Changes in total precipitation, its distribution throughout a year, or the amount of rainfall versus snowfall affect electric power generation from hydropower dams (lower or more seasonally variable water levels) and thermal power plants (reduced cooling capacity of local surface water due to lower/warmer water), less water for irrigation, and changes in fish and other aquatic populations. The range of projected sea-level changes – via a combination of glacial melt and expansion of warmer water – over the next 20 to 100 years varies by orders of magnitude, but even small changes can have disproportionate effects. Higher mean sea levels can accelerate beach erosion and lead to: increased infiltration of drinking-water sources and inundation of nonmarine habitats; greater impact of storm surges, flood tides, and tsunamis; and damage to port facilities and other coastal development.

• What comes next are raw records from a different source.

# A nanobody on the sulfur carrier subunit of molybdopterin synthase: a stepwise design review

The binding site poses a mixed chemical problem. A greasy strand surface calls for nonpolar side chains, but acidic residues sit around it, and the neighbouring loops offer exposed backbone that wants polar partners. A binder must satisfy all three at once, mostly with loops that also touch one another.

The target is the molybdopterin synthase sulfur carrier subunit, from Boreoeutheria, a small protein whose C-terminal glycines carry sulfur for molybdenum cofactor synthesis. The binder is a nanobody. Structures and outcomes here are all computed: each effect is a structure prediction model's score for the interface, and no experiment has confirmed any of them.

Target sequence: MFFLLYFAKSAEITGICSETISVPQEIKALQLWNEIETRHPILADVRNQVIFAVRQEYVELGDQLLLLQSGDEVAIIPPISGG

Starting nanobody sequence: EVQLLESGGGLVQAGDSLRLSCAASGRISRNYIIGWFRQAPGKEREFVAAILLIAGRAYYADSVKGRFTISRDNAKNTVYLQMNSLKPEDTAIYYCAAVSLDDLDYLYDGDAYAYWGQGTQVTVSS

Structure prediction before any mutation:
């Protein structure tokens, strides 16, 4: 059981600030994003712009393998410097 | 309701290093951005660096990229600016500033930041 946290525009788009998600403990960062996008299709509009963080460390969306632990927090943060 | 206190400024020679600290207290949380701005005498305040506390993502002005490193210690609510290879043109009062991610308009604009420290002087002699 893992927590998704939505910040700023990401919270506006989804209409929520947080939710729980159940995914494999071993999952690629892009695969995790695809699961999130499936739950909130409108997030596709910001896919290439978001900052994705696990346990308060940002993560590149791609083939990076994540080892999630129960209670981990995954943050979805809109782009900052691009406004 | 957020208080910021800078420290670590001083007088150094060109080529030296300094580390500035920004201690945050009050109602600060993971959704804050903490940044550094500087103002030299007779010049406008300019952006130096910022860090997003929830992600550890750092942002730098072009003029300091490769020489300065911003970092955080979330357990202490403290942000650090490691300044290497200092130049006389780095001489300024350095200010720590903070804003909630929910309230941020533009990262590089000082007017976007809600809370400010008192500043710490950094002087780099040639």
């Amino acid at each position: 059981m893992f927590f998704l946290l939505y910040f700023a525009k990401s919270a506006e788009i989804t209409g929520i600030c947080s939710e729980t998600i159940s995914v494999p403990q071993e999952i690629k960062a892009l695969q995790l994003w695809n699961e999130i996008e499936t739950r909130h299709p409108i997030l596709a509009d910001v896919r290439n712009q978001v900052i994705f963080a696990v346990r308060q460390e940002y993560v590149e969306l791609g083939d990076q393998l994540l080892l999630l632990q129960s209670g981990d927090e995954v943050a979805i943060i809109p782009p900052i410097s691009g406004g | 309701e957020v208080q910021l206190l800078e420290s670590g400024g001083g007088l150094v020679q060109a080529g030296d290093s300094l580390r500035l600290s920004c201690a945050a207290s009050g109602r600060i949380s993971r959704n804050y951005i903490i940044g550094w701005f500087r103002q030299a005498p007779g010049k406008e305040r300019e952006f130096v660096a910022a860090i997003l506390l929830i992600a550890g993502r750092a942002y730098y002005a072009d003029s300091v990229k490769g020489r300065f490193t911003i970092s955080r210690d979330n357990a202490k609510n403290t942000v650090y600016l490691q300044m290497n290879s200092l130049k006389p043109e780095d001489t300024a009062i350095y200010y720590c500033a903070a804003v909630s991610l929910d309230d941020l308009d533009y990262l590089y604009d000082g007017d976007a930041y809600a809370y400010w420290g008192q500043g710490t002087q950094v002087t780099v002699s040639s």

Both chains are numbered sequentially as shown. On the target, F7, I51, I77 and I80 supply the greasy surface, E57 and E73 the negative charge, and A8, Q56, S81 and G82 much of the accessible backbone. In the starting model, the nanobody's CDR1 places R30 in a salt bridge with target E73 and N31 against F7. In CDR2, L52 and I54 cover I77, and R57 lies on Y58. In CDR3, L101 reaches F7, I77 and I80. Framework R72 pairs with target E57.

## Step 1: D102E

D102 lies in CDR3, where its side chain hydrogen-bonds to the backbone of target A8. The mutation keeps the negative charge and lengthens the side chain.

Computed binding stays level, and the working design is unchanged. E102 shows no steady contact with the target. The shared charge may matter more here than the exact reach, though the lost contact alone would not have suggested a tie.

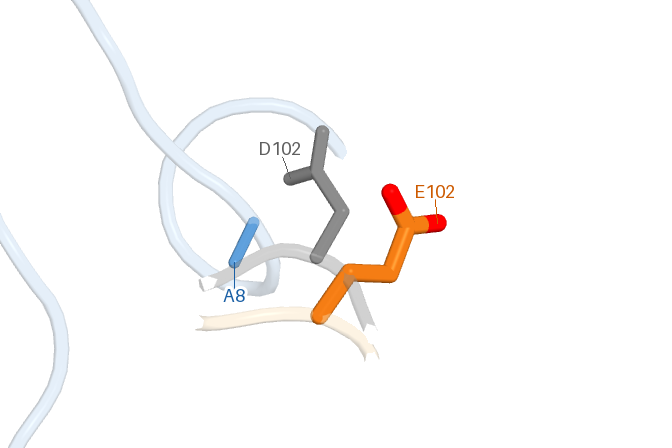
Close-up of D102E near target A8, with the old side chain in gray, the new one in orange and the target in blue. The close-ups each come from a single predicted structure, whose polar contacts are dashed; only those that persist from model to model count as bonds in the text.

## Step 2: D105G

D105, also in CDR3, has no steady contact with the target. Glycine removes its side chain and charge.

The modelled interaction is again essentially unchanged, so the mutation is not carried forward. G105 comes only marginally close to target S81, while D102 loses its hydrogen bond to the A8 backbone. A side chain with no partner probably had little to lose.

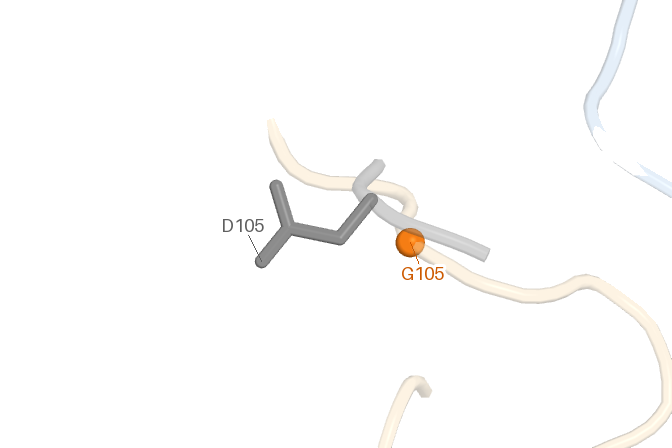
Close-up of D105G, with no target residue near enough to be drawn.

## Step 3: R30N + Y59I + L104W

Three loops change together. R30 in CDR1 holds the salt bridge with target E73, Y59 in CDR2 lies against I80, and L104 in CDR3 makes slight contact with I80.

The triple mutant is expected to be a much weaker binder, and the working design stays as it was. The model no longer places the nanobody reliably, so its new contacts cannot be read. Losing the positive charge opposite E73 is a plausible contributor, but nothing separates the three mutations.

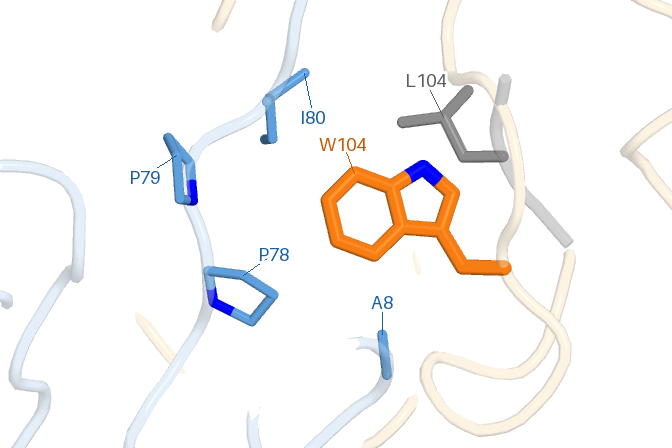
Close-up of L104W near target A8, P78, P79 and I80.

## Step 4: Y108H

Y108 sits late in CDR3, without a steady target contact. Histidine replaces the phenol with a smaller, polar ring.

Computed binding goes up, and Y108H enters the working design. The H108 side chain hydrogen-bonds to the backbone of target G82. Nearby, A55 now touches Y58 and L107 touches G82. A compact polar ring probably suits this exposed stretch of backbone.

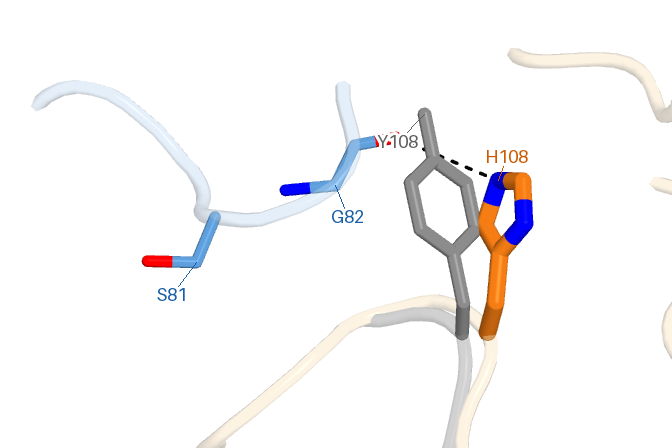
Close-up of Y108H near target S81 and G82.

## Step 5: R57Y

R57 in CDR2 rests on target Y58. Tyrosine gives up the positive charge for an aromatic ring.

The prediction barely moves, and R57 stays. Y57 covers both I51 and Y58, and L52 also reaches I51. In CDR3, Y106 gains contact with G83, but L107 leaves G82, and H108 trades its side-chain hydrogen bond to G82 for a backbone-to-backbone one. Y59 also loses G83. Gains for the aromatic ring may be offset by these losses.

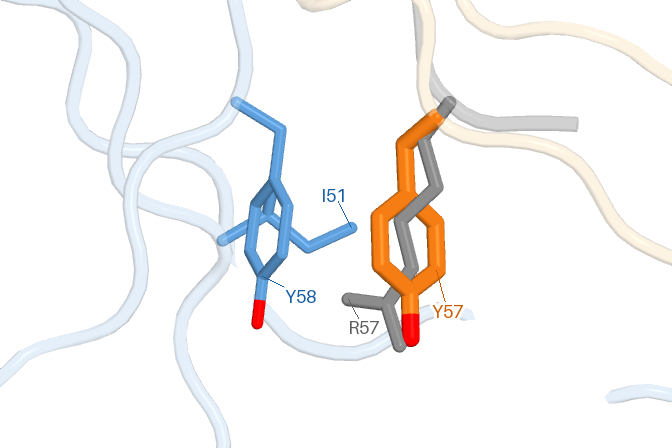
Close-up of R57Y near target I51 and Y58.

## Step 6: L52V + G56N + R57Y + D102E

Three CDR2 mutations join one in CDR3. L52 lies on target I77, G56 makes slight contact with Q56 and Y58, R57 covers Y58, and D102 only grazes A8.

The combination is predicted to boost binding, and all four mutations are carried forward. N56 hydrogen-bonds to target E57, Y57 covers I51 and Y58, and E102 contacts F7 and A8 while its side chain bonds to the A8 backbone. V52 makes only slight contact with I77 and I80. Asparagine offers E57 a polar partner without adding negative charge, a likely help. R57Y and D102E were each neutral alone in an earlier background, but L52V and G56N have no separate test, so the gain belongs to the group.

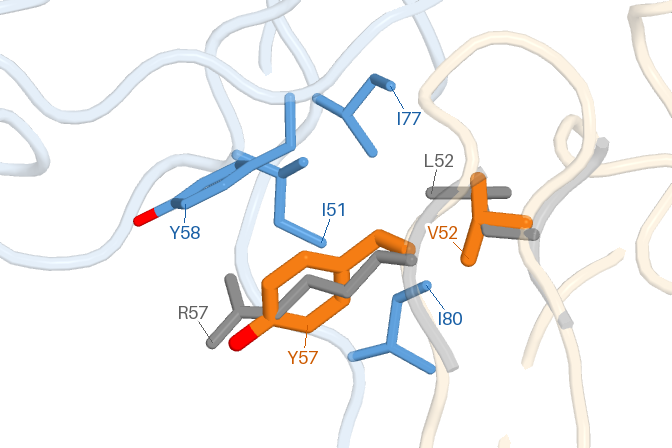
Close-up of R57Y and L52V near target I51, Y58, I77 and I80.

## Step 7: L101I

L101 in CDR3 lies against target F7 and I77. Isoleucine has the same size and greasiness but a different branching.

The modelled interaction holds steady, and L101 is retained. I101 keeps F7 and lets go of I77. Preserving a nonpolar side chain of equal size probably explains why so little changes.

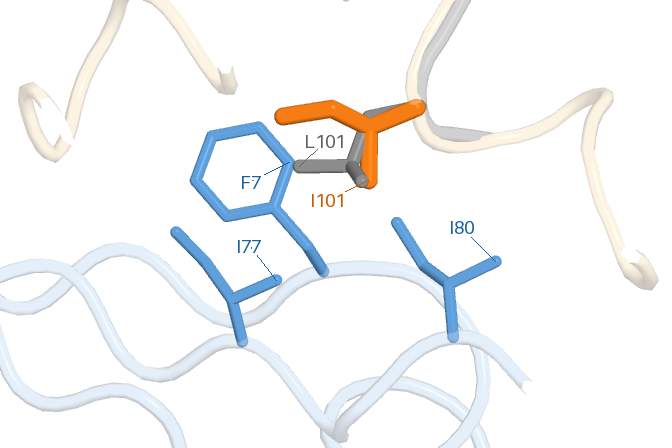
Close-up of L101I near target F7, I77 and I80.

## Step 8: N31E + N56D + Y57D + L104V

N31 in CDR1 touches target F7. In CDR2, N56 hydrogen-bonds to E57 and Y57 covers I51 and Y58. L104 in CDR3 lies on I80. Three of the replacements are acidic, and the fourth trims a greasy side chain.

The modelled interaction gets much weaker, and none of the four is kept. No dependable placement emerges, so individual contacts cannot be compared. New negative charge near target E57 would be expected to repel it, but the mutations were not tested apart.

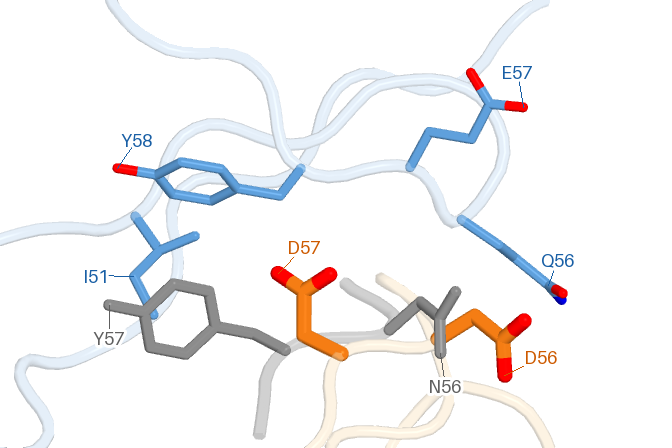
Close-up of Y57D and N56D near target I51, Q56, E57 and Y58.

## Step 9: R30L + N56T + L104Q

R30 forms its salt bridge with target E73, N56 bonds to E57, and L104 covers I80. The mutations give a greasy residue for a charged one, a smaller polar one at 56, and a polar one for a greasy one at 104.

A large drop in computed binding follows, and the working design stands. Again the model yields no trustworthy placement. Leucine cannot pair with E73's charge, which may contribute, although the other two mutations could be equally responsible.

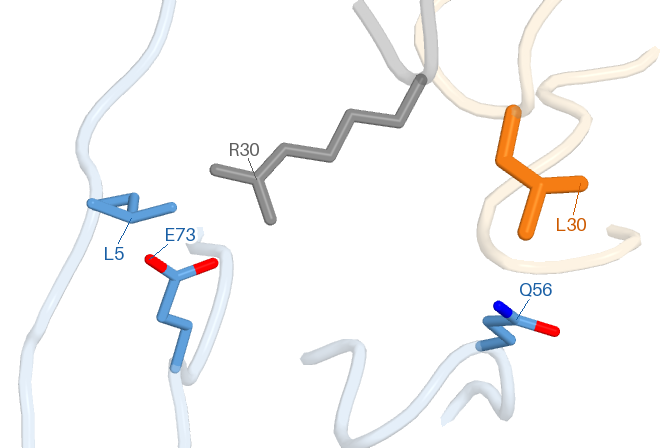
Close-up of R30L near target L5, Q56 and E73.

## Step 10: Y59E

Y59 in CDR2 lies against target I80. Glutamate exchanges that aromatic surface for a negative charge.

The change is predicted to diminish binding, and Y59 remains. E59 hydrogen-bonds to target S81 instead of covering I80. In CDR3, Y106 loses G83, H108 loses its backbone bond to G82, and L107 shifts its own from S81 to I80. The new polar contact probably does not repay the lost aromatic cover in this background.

Changes in Habitats – Health & Other Effects Climate largely defines habitat. Higher average and extreme temperatures can render environments untenable for some species, stress others, and open the door for those that could not establish more than a toehold in the past. Related hydrological changes can have at least as much effect via ground and surface water availability. Extreme regions, such as deserts, can become intolerable, temperate regions can become extreme, and colder regions can become more temperate. Habitat includes native plant species that may be weakened and even replaced, which can affect incidence of wildfires, landslides, and floods, as well as agricultural productivity.
Habitat also includes microorganisms, viruses, and their vectors (insects and other animals that help many of them spread) that affect humans, livestock, and other animals (and plants). Warmer climates can facilitate spread of otherwise tropical diseases to previously temperate regions with dense populations and little inherent immunity. The same changes can also reduce disease occurrence in regions in which they were endemic. It is difficult to project a global net change, but it is likely that some diseases with longstanding geographic confinement will find new populations, and that diseases with limited human exposure will see greater incidence. These and other U.S. regional health effects are summarized in Figure 1 of an October 2015 U.S. Government Accountability Office report.
The IAEM-USA position statement “specifies that emergency managers have a critical role in this process and should be considered essential participants at all levels of government,” but emphasizes a collaborative, interdisciplinary approach. Climate change is a complex process with extensive, intertwined effects that no single discipline can address. It will not be the only dynamic set of hazards that emergency managers face in the next few decades, but it may be the broadest, most interconnected, and least obvious one.
Jeffrey Rubin has served as emergency manager for Tualatin Valley Fire & Rescue, Oregon’s largest fire district, since 2001, and has been involved in hospital and health-system preparedness since the mid-1990s. He holds a BS in geology and geophysics from Yale University, and an MA and Ph.D. in geological sciences from the University of Texas at Austin, where he was a research scientist and assistant dean. He served with City of Austin (Texas) Emergency Medical Services for five years, has been on numerous boards and committees, and has published in geological, medical, safety, and emergency management journals.